START PROVIDED RECORDS

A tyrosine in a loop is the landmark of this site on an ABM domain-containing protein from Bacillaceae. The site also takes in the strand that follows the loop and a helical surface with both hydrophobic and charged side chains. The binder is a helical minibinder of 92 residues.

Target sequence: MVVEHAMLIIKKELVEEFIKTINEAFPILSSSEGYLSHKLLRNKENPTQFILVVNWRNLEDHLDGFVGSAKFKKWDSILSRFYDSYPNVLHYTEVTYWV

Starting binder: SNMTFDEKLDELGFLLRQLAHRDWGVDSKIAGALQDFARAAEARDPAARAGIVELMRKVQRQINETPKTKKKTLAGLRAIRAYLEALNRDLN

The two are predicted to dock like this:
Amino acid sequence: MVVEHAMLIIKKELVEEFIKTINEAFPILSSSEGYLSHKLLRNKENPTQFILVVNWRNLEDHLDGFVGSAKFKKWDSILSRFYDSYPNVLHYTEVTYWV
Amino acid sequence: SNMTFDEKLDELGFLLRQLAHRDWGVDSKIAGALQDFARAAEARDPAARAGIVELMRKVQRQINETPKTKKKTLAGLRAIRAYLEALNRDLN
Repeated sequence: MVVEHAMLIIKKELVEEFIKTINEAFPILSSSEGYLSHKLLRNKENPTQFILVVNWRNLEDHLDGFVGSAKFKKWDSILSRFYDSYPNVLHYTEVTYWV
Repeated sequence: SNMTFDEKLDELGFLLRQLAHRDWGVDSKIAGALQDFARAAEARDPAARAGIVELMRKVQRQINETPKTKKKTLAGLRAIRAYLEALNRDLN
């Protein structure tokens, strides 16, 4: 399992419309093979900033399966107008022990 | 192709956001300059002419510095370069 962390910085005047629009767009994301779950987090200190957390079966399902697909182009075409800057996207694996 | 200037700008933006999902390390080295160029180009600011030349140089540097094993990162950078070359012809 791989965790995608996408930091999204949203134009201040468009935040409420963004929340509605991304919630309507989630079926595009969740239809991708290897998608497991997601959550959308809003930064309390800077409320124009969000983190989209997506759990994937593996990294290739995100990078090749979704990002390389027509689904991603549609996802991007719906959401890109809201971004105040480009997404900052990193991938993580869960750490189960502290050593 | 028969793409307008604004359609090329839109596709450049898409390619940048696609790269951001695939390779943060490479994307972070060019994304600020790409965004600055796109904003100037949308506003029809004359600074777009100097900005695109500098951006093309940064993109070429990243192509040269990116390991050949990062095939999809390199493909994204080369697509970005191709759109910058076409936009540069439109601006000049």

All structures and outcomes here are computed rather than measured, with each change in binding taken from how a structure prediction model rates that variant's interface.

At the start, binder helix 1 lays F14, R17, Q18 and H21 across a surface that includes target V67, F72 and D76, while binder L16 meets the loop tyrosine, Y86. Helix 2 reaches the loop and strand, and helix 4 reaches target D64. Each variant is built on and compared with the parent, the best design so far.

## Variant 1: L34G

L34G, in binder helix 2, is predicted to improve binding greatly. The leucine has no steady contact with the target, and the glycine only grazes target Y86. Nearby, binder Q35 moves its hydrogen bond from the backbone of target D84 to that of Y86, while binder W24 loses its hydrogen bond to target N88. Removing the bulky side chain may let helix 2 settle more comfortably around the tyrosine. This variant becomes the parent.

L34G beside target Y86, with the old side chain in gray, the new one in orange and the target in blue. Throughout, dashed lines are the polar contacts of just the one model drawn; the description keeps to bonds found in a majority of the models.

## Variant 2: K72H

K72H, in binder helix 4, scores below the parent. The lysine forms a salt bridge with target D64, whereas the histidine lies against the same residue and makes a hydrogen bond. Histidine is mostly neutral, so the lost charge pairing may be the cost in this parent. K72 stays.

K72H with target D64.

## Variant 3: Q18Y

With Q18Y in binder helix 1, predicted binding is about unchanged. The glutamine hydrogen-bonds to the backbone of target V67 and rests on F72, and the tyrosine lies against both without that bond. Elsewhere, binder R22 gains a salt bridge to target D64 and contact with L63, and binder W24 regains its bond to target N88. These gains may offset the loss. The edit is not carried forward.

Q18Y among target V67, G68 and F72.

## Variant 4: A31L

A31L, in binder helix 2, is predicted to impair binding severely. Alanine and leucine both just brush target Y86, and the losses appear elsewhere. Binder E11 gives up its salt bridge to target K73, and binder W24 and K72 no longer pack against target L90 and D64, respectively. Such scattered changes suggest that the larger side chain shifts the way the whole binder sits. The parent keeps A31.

END PROVIDED RECORDS

TASK INSTRUCTIONS:
Look above for the line containing "At the start, binder"; reproduce it and every line after it through the end of the material, exactly, and nothing else.

WRITTEN SOLUTION:
At the start, binder helix 1 lays F14, R17, Q18 and H21 across a surface that includes target V67, F72 and D76, while binder L16 meets the loop tyrosine, Y86. Helix 2 reaches the loop and strand, and helix 4 reaches target D64. Each variant is built on and compared with the parent, the best design so far.

## Variant 1: L34G

L34G, in binder helix 2, is predicted to improve binding greatly. The leucine has no steady contact with the target, and the glycine only grazes target Y86. Nearby, binder Q35 moves its hydrogen bond from the backbone of target D84 to that of Y86, while binder W24 loses its hydrogen bond to target N88. Removing the bulky side chain may let helix 2 settle more comfortably around the tyrosine. This variant becomes the parent.

L34G beside target Y86, with the old side chain in gray, the new one in orange and the target in blue. Throughout, dashed lines are the polar contacts of just the one model drawn; the description keeps to bonds found in a majority of the models.

## Variant 2: K72H

K72H, in binder helix 4, scores below the parent. The lysine forms a salt bridge with target D64, whereas the histidine lies against the same residue and makes a hydrogen bond. Histidine is mostly neutral, so the lost charge pairing may be the cost in this parent. K72 stays.

K72H with target D64.

## Variant 3: Q18Y

With Q18Y in binder helix 1, predicted binding is about unchanged. The glutamine hydrogen-bonds to the backbone of target V67 and rests on F72, and the tyrosine lies against both without that bond. Elsewhere, binder R22 gains a salt bridge to target D64 and contact with L63, and binder W24 regains its bond to target N88. These gains may offset the loss. The edit is not carried forward.

Q18Y among target V67, G68 and F72.

## Variant 4: A31L

A31L, in binder helix 2, is predicted to impair binding severely. Alanine and leucine both just brush target Y86, and the losses appear elsewhere. Binder E11 gives up its salt bridge to target K73, and binder W24 and K72 no longer pack against target L90 and D64, respectively. Such scattered changes suggest that the larger side chain shifts the way the whole binder sits. The parent keeps A31.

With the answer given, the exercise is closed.